_REQUIRED ACTION_
Once you find a line containing the word "onto" in the entries below, copy it.

_GIVEN DATA_
[Start of section]
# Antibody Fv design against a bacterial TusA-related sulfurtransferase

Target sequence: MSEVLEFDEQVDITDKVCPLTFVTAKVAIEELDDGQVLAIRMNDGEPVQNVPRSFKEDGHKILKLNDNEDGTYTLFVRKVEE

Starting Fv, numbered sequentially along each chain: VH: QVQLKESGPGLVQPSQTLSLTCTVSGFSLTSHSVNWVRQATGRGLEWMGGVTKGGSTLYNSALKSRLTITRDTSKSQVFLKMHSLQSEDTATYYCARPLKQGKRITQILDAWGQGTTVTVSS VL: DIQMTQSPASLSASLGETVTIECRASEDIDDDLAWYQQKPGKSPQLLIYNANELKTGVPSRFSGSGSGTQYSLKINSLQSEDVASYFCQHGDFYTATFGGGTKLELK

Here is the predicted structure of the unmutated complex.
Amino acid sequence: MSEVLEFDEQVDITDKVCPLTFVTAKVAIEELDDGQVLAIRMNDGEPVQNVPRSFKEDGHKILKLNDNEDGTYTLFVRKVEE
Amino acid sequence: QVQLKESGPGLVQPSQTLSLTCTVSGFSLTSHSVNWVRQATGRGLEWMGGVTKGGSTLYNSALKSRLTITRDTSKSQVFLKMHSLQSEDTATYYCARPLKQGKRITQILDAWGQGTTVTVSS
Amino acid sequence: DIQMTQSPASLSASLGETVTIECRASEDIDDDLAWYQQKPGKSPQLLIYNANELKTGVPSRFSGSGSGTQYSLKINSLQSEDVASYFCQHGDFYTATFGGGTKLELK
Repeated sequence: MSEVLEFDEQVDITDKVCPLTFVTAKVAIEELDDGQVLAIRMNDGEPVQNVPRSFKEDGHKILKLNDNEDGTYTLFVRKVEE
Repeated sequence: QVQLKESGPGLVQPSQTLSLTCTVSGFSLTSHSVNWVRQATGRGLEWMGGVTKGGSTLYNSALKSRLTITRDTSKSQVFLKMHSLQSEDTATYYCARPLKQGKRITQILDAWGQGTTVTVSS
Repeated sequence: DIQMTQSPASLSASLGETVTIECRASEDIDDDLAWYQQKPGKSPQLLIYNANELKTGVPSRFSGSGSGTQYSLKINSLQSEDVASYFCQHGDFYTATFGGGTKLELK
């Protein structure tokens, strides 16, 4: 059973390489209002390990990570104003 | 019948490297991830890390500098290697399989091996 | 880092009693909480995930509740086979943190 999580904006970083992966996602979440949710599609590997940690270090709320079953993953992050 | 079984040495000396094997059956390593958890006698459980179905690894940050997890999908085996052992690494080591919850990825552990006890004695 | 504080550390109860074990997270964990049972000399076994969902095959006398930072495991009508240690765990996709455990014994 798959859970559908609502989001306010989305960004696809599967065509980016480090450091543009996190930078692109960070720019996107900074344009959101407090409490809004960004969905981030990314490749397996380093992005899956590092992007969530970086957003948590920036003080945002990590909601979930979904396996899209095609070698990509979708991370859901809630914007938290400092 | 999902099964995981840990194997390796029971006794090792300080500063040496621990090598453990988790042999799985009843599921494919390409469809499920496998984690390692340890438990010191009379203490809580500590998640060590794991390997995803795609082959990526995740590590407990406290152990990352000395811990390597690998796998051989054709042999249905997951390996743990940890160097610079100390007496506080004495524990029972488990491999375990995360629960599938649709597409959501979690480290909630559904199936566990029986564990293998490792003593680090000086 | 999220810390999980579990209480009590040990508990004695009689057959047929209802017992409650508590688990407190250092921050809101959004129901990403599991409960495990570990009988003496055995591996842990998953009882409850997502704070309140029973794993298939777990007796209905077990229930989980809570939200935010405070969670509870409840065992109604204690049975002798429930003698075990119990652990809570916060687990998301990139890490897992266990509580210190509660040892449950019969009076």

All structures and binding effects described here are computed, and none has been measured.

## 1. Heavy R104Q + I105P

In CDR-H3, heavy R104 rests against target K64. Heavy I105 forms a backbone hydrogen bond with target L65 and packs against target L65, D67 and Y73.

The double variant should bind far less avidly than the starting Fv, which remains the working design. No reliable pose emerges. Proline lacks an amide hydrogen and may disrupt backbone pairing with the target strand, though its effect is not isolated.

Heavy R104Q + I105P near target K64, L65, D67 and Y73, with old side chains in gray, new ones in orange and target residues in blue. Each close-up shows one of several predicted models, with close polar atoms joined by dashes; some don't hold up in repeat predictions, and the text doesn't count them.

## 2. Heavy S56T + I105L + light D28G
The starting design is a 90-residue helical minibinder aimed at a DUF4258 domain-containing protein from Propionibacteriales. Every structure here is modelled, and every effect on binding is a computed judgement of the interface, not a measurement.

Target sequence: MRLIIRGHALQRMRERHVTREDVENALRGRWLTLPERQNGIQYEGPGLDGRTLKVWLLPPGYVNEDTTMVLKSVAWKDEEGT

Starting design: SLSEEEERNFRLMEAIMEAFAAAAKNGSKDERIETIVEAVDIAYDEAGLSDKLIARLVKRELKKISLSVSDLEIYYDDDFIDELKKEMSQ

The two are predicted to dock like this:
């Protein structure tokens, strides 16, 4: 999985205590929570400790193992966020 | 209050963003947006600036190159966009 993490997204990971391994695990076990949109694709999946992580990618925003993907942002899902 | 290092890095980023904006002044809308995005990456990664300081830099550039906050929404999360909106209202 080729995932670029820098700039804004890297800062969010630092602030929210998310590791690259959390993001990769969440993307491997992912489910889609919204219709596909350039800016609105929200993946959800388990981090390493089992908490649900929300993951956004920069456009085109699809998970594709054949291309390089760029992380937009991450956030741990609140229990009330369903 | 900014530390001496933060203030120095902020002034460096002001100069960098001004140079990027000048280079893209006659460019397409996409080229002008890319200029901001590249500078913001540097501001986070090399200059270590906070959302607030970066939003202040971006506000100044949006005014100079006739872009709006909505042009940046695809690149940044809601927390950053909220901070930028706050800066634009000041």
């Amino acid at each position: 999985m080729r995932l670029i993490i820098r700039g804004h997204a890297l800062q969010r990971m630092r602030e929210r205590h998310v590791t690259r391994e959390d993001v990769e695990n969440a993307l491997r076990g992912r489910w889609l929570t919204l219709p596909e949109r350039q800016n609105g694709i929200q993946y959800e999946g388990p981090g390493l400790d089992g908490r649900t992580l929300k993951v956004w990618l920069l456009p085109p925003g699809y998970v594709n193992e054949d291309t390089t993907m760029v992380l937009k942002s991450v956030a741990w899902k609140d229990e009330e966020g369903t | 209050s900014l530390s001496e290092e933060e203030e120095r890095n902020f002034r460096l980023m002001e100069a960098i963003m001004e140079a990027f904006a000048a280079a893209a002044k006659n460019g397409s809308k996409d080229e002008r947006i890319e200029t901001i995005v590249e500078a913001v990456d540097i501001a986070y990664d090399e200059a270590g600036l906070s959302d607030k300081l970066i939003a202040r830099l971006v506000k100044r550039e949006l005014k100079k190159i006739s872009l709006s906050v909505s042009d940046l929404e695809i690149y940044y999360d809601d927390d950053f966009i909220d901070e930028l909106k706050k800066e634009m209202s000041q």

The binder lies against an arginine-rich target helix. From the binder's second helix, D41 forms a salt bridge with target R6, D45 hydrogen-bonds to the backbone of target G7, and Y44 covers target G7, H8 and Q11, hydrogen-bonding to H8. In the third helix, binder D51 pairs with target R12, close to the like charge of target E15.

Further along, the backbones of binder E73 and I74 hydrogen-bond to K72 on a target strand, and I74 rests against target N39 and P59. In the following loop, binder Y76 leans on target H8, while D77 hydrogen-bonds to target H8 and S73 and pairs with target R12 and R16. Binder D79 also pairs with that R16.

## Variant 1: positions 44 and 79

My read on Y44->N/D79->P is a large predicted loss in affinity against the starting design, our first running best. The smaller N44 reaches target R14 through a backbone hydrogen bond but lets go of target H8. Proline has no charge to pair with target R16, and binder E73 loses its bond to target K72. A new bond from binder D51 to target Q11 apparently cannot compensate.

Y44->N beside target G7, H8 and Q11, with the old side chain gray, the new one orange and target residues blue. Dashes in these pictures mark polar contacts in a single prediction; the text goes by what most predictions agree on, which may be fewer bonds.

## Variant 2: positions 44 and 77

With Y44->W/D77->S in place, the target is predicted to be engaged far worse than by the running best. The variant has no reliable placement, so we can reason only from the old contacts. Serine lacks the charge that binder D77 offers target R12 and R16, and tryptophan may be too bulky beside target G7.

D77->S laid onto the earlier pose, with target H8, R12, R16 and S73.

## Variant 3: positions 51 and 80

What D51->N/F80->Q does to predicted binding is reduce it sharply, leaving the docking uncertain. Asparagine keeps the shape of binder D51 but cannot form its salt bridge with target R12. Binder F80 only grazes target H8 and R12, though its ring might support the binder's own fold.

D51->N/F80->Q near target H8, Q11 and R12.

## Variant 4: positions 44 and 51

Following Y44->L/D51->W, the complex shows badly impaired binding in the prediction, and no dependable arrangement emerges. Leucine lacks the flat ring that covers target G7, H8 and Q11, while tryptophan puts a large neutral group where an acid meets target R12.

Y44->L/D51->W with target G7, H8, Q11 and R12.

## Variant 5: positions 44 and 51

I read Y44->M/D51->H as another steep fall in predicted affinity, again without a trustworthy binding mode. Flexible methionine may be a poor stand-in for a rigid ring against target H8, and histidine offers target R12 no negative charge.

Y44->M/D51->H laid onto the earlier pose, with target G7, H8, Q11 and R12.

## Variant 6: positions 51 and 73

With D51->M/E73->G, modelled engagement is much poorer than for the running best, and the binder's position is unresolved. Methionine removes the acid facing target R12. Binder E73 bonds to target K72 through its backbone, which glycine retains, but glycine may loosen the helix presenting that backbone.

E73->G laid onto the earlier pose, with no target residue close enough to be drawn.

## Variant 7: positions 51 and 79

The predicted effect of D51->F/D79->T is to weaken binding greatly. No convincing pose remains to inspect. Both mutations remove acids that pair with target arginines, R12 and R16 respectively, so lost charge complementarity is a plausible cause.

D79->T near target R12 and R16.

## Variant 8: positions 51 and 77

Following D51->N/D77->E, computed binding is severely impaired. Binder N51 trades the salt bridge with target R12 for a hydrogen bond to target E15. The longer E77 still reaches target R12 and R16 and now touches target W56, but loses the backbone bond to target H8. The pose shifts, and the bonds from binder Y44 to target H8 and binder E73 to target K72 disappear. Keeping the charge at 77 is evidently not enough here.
[End of section]
_FINISHED TASK_
D77->S laid onto the earlier pose, with target H8, R12, R16 and S73.
Y44->M/D51->H laid onto the earlier pose, with target G7, H8, Q11 and R12.
E73->G laid onto the earlier pose, with no target residue close enough to be drawn.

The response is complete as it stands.